October 21, 1998|By MEG H. PARTINGTON

CHAMBERSBURG, Pa. - The Easter Seal Society of Franklin and Adams Counties Inc. is celebrating progress.

In the five decades that the Chambersburg and Waynesboro, Pa., chapters have worked together to help the disabled become more self-sufficient, they have taken major steps.

"Our mission is to help people with disabilities live a more independent life," says Robert S. Hoover, 70, who has been president/CEO of The Easter Seal Society of Franklin and Adams Counties since 1991.

--cont. from lifestyle--

A tragedy led to the formation of The Easter Seal Society in 1919.

Dr. Edgar F. Allen's son was hit by a streetcar in Elyria, Ohio, but no services were available to save the boy's life. So Allen and his fellow Rotary Club members raised enough money to build a hospital. He later led the national movement that established Easter Seals.


Chambersburg Rotary Club started an Easter Seals chapter in 1926. Waynesboro Rotary Club followed suit in 1938, and 10 years later the two groups merged.

At that time, they called themselves The Easter Seal Society of Franklin County.

Adams County was added to the mix in 1989, expanding the organization's reach, and its name. The Adams County office is at 670 Johns Ave., Gettysburg, Pa.

The building that the Chambersburg office is housed in at 55 Hamilton Road was created as a gym for physical therapy, the first type of service offered there. Walls eventually were put up in the gym to make room for speech therapy. Audiology services also are offered in Chambersburg, including evaluation and rehabilitation of hearing disorders, and fitting and servicing of hearing aids.

The Waynesboro facility focused primarily on physical therapy in its early years. In the 1960s, speech therapy was added, followed by occupational therapy, which hones clients' fine motor skills.

A physician must prescribe physical and occupational therapies, Hoover explains.

The staff at the Waynesboro site, at 34 Roadside Ave. behind Waynesboro Hospital, runs the rehabilitation department at the hospital, explains Rick Boyer, clinical supervisor. Warm-water pool therapy was added this year in conjunction with Waynesboro YMCA, he says.

"We're always looking to see what's needed," Boyer says. "There's always a challenge out there."

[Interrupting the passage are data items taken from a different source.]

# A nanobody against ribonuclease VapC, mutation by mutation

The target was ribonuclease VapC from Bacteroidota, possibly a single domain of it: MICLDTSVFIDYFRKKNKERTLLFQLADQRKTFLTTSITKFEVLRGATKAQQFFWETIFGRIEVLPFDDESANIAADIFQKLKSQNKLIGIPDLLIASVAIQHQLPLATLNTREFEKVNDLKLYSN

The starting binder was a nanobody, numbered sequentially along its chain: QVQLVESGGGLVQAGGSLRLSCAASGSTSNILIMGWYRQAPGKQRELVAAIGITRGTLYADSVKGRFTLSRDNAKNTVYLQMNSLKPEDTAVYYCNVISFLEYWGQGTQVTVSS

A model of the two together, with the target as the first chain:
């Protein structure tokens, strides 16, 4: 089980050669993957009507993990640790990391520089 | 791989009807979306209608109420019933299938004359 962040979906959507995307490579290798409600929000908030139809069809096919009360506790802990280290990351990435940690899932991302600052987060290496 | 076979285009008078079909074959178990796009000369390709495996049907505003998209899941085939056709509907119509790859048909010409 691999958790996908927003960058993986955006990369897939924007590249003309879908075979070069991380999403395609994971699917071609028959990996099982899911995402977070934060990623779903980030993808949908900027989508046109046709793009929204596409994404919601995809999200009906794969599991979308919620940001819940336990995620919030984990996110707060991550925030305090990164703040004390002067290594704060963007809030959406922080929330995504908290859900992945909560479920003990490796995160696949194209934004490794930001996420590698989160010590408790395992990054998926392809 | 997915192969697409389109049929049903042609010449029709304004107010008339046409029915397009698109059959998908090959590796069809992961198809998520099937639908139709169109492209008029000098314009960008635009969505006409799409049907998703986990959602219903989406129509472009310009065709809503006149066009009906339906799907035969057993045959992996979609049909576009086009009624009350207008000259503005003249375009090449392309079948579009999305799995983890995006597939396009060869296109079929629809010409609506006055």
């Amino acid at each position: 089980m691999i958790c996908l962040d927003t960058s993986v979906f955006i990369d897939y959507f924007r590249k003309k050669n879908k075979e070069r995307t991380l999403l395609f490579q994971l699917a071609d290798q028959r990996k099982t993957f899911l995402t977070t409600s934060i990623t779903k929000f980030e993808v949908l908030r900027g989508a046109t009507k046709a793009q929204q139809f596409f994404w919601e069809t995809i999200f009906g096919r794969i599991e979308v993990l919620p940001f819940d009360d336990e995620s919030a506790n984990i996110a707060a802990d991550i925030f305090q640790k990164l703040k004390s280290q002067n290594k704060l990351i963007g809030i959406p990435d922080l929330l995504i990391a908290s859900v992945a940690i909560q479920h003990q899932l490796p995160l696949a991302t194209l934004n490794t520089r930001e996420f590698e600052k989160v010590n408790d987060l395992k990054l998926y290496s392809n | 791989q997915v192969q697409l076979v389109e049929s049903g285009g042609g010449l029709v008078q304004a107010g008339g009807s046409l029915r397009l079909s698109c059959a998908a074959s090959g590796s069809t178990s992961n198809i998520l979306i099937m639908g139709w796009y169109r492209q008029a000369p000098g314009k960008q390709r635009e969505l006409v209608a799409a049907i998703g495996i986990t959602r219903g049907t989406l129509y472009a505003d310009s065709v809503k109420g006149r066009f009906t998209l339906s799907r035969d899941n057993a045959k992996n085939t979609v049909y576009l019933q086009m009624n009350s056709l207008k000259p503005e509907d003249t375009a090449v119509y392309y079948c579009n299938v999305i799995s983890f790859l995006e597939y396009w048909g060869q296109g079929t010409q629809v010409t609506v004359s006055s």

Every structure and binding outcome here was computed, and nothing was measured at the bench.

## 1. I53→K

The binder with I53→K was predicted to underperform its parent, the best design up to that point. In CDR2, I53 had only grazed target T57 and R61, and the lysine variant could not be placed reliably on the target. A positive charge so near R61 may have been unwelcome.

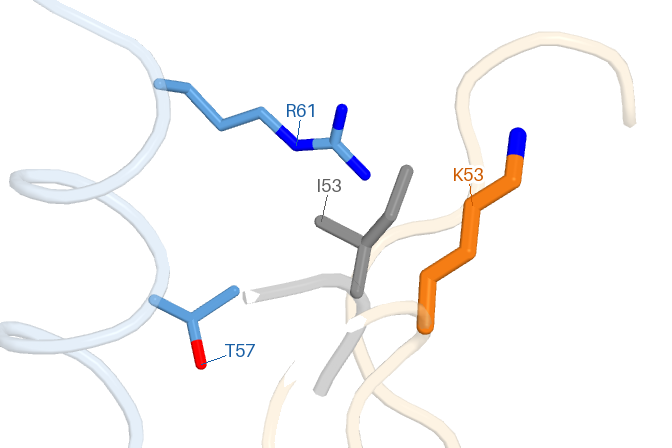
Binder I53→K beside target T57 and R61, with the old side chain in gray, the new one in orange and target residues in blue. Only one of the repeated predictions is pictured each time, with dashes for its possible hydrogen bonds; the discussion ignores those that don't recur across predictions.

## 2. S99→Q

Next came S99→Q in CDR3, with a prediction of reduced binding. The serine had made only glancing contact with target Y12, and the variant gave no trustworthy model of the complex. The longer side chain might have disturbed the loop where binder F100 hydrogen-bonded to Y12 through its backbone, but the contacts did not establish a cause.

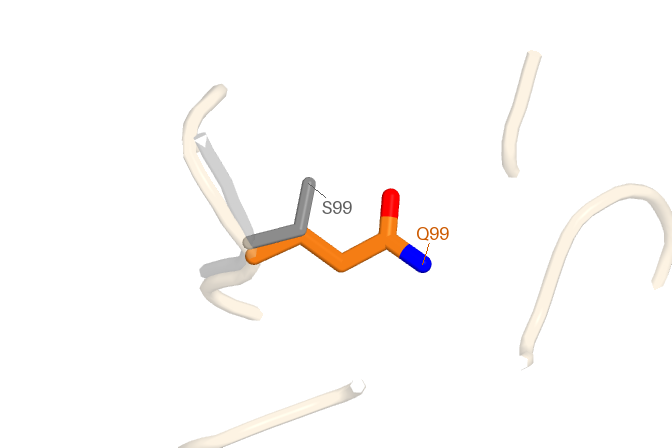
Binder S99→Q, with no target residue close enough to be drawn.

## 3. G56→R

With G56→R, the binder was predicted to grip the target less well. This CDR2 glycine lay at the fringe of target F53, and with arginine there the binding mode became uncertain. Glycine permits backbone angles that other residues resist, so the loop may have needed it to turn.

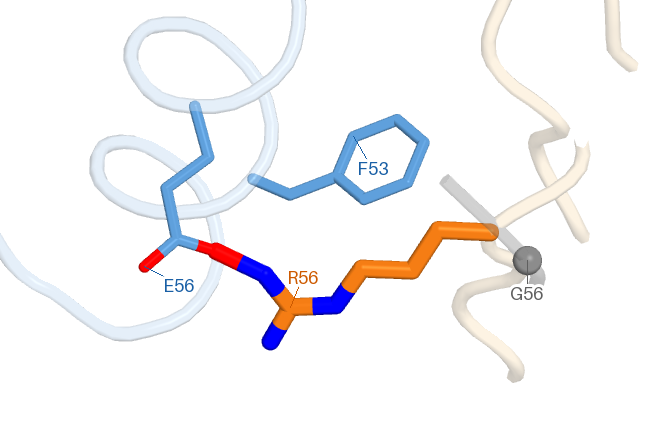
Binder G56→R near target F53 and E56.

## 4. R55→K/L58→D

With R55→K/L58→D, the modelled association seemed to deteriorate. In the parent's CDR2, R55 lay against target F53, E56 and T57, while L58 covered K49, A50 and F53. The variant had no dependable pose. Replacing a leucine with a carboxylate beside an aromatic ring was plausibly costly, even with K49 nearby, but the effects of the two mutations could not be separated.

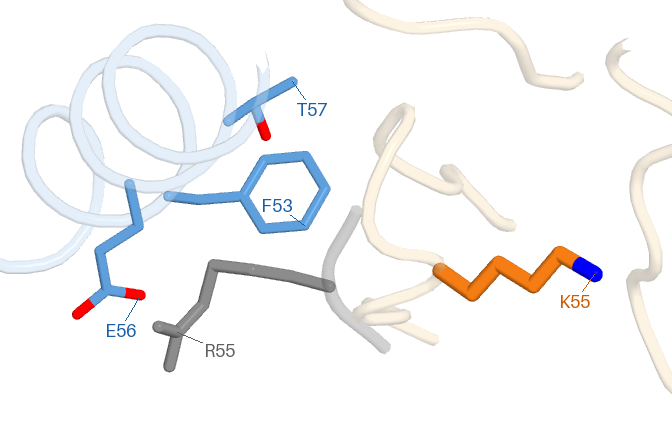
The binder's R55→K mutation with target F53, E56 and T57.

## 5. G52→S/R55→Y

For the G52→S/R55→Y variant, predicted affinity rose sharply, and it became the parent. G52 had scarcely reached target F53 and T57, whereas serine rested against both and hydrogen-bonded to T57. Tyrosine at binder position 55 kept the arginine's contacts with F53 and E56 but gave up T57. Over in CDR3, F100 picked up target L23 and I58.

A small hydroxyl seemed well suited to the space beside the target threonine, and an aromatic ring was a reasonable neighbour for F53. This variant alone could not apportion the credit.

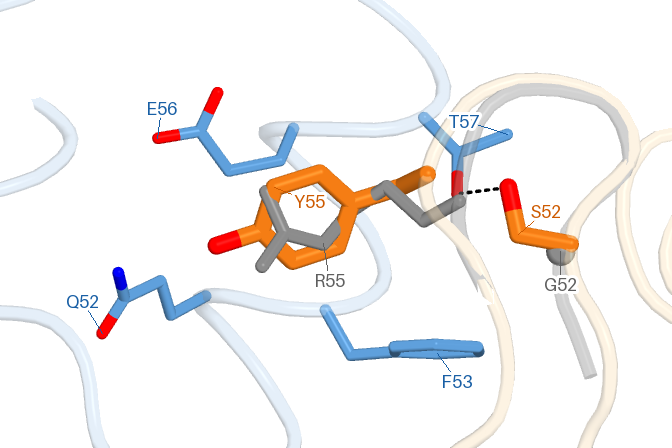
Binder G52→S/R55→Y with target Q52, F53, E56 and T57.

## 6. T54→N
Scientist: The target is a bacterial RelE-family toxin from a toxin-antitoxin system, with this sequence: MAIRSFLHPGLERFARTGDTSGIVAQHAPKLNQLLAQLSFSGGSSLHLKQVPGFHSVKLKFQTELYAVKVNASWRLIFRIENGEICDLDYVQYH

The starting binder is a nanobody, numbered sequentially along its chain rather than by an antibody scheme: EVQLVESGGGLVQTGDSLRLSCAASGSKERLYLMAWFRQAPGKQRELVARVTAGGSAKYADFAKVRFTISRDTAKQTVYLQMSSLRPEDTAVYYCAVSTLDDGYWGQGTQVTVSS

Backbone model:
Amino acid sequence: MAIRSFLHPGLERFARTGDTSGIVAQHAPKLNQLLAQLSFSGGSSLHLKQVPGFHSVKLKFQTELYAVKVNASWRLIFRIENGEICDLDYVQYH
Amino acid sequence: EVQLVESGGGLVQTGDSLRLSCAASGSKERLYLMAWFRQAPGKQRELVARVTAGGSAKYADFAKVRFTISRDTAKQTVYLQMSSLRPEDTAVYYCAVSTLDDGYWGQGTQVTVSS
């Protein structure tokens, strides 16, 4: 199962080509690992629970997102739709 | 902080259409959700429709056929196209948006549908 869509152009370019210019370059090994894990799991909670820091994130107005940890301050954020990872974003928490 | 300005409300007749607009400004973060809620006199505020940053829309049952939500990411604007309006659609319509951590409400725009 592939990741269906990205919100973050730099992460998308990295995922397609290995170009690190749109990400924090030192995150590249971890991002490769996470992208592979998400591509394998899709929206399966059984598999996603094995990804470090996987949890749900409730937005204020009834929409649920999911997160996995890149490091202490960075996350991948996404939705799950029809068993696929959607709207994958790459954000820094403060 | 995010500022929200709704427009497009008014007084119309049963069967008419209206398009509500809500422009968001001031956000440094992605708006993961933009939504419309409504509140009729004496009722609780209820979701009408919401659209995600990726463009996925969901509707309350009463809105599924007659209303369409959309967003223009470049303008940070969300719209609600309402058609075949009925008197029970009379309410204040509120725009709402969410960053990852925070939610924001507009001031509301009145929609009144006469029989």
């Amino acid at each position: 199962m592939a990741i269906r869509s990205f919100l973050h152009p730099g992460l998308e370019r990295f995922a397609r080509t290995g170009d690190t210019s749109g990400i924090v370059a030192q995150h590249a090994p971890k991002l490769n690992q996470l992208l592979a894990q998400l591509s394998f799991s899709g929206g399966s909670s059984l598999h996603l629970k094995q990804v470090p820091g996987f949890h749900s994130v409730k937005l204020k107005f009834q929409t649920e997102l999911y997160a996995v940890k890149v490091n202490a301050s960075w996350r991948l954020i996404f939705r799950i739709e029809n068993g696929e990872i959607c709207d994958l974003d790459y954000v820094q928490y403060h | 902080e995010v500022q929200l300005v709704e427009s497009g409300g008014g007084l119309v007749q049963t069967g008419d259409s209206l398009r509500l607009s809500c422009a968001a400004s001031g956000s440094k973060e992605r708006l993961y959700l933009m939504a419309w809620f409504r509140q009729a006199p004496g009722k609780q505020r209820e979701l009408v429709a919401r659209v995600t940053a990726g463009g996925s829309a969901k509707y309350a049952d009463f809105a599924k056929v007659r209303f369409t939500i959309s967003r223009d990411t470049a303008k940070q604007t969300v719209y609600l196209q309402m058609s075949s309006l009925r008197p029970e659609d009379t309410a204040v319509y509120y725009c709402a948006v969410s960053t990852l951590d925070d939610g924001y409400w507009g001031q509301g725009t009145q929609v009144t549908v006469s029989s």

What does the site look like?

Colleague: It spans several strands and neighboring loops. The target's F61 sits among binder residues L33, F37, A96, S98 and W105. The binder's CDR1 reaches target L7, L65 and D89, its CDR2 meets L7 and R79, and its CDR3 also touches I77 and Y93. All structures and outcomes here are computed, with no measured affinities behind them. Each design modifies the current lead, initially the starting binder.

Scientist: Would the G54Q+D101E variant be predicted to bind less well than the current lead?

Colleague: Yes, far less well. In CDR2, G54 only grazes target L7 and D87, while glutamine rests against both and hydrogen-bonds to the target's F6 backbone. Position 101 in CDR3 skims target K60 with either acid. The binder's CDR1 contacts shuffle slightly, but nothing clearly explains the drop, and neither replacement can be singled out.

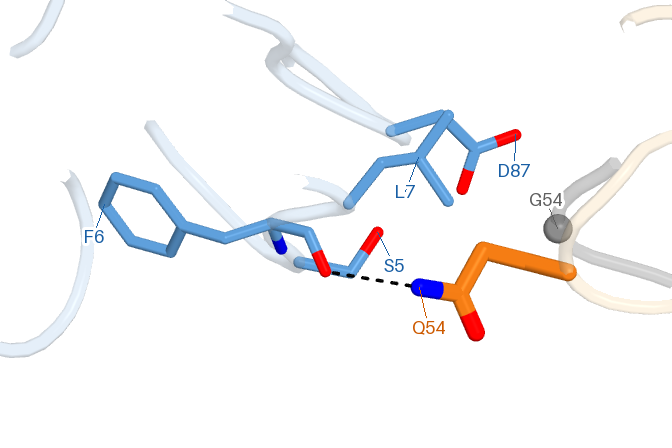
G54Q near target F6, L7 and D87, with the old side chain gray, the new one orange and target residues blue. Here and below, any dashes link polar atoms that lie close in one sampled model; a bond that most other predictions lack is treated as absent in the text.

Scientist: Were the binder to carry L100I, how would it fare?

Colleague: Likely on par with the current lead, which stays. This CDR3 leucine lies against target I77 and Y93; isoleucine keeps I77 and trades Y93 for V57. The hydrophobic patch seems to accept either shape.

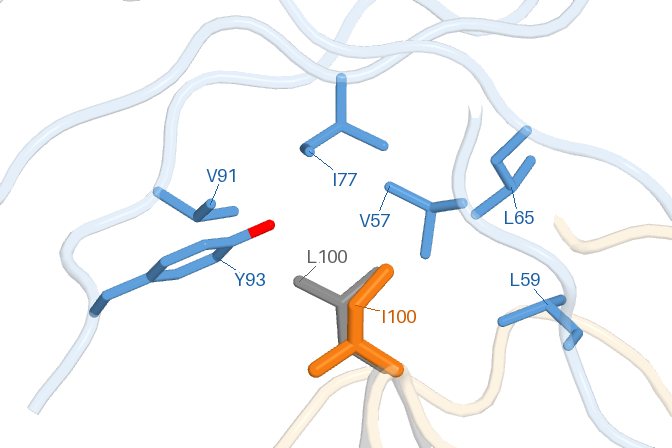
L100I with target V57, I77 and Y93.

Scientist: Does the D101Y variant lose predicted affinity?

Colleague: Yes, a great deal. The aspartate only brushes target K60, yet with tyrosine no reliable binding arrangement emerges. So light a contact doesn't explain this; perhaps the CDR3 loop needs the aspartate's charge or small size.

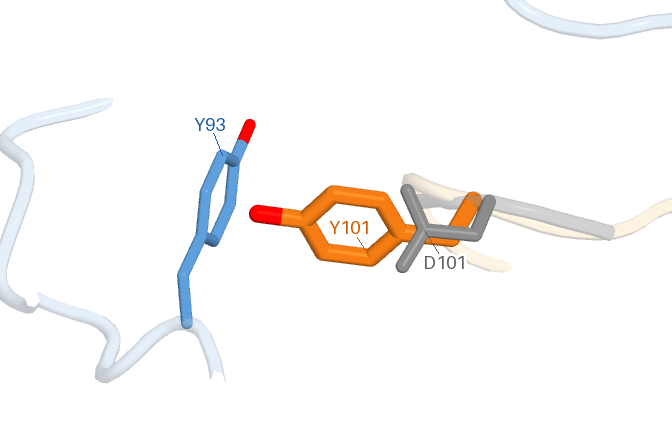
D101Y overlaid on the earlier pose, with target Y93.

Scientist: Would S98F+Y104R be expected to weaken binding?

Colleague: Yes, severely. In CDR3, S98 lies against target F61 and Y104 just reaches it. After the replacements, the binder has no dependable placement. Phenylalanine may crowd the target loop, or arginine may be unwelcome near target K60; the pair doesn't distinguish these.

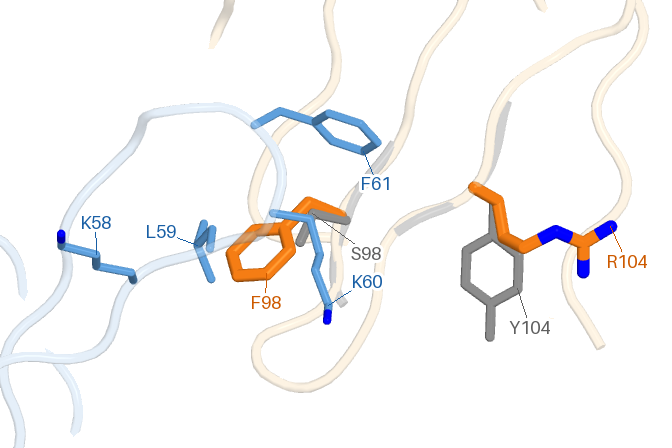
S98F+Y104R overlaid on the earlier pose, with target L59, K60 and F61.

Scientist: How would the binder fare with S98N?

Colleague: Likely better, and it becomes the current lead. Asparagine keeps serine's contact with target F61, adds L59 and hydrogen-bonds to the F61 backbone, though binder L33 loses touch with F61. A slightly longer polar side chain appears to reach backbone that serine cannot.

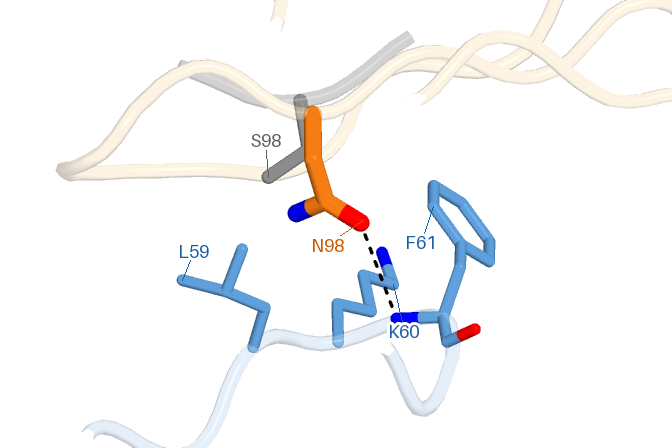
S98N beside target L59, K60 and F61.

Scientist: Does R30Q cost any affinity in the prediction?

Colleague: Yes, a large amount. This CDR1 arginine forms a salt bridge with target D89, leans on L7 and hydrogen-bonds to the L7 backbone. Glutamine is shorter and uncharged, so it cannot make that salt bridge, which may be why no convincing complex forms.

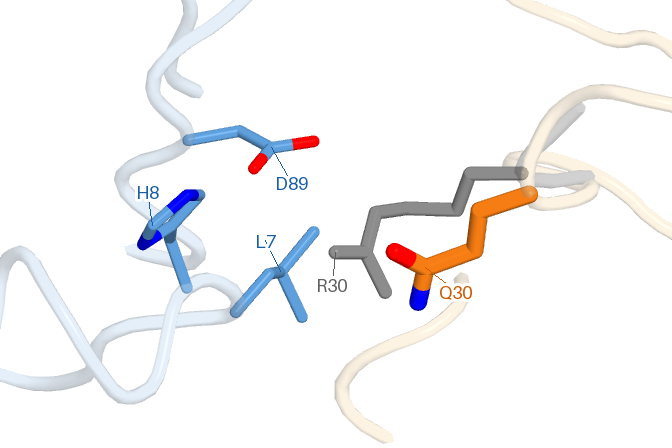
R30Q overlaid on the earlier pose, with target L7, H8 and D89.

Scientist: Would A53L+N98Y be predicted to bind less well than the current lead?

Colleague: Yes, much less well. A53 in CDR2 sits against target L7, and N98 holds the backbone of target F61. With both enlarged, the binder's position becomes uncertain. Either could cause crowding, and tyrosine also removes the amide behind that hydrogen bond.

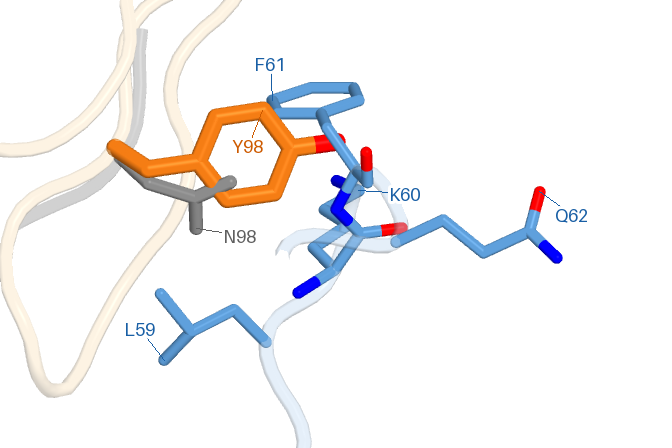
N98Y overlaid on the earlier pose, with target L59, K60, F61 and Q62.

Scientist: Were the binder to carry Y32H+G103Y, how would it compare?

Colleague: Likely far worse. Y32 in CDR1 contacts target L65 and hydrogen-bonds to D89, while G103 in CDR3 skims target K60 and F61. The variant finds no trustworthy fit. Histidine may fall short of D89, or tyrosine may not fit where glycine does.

Hoover considers the Waynesboro office's link with the hospital to be the most innovative project the chapter has undertaken.

That creativity, combined with the growing number of services, makes Easter Seals' presence more widely known.

"That makes us a complete rehabilitative service for the community," Hoover says.

The society also offers interpreters and case managers for the deaf and hearing impaired and loans car seats, walkers, canes, crutches and wheelchairs.

Easter Seals also has a troupe of volunteer puppeteers who present Kids on the Block to more than 5,000 third- and fourth-graders in Franklin and Adams counties, even stretching into Shippensburg, Pa. Through the puppets, who have assorted disabilities, the play promotes understanding and respect. Hoover says children in the audience are encouraged to ask questions, and they usually have plenty of them.

"They really have to be sharp on their feet," Hoover says of the puppeteers who answer very probing inquiries from the young onlookers.

The most recent feather added to the Franklin/Adams chapter's cap was its selection as a resource center for the Pennsylvania Assistive Technology Effort. The Chambersburg office now can help the disabled find modern equipment to move them closer to independence.

"To some extent, we've become the library, if you will," Hoover says.

As Easter Seals has gained versatility in services, it also has opened its doors to all ages. While it was established as an organization to assist children with disabilities, its scope has broadened significantly.

"In the last 20 to 25 years, we've incorporated many adults," says Boyer, 50, who has been a physical therapist for Easter Seals in Waynesboro since 1970. The position was his first career job, and he hopes to hold onto it until retirement.

Boyer says 80 percent of the chapter's clients are older than 16 and younger than 70. The organization now helps people ranging in age from 4 weeks to 103 years, he says.

The children who are brought to Easter Seals generally are dealing with congenital or developmental problems, Boyer says. Many are not rolling over, crawling or walking when they should, and Easter Seals tries to help bring them to their developmental age.

Adult clients generally are seeking to correct a problem or adapt to weaknesses stemming from a variety of causes, including strokes or car accidents.

"The individual has to take control, they have to do the exercise," Boyer says of his older clients. "The little kids ... obviously the mom and dad have to be involved totally."

The organization does a limited amount of fund-raising, including selling Christmas ornaments and cookbooks, and it sponsors a golf tournament. The majority of contributions come from direct mailings, Hoover says.

In most cases, Easter Seals' services are provided for a fee, though there is a sliding scale for those with no insurance. Hoover emphasizes, however, that lack of funds is not a barrier to care.

"We don't turn anyone away," he says.